=== Problem statement ===
Somewhere below is a line with "Binder L8 lies" and, later, a line with "Prediction: The predicted"; repeat those two lines and all the lines between them, exactly as they are.

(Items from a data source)
######

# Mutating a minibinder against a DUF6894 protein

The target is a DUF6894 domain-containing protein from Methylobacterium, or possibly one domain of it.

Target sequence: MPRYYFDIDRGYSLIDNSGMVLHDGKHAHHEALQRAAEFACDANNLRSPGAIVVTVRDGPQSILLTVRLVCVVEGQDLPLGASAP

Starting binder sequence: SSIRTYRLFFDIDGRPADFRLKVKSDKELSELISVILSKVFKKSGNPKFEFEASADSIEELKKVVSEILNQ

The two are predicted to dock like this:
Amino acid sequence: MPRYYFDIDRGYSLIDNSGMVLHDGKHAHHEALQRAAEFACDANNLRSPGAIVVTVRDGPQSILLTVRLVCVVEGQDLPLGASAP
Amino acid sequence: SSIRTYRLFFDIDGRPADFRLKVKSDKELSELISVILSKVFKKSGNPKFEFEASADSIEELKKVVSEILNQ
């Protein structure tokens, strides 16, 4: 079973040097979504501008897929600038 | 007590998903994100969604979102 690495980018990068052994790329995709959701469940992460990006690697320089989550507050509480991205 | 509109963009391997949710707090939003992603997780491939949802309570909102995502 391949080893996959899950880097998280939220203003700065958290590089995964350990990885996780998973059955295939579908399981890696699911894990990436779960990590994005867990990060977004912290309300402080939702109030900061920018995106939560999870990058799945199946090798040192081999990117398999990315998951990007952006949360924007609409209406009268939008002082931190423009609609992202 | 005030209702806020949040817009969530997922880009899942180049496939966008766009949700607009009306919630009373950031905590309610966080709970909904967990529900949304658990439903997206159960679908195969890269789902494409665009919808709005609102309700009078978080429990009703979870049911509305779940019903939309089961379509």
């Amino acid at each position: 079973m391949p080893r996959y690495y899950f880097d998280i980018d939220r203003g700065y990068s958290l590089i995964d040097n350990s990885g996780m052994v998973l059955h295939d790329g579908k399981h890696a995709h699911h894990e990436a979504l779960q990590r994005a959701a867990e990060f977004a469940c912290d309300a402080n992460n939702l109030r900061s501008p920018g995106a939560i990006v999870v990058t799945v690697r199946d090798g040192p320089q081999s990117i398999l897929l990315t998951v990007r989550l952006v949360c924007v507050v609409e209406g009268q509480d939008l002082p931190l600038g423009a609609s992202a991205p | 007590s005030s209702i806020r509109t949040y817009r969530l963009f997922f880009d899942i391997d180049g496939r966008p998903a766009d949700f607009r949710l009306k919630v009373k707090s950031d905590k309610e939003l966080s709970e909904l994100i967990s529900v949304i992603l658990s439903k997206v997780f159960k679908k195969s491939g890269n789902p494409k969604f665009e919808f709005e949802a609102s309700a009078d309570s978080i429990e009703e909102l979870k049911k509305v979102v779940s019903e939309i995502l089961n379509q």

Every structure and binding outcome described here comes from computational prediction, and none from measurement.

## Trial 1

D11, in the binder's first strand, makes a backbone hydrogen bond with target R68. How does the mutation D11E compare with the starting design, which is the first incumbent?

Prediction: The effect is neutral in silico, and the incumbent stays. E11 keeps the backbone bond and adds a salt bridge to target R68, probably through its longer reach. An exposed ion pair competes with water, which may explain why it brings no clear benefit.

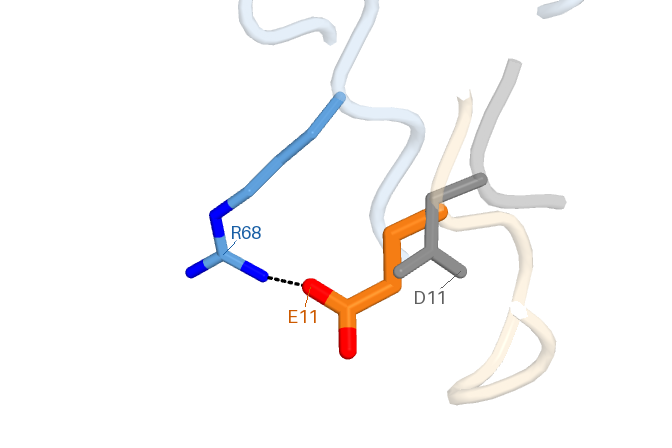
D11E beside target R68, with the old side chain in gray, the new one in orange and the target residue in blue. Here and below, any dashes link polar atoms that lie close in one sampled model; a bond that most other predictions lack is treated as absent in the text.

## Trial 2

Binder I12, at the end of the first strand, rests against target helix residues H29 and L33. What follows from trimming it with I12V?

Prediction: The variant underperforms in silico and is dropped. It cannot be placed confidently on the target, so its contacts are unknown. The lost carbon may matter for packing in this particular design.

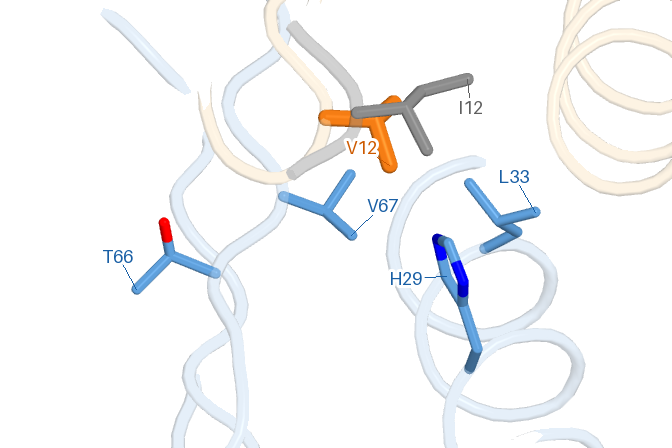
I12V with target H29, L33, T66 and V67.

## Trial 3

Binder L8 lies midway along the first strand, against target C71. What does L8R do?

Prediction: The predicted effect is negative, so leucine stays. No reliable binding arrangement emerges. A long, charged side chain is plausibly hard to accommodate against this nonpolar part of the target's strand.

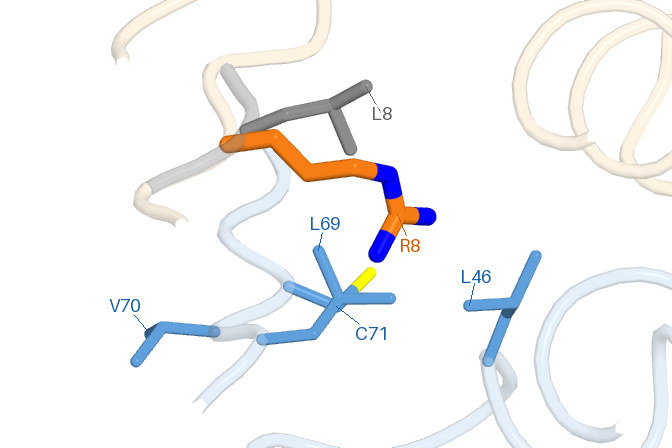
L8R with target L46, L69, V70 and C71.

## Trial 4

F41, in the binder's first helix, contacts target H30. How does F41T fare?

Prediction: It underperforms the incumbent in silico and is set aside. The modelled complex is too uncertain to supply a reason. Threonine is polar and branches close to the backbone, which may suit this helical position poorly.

######

=== Result for this task ===
Binder L8 lies midway along the first strand, against target C71. What does L8R do?

Prediction: The predicted effect is negative, so leucine stays. No reliable binding arrangement emerges. A long, charged side chain is plausibly hard to accommodate against this nonpolar part of the target's strand.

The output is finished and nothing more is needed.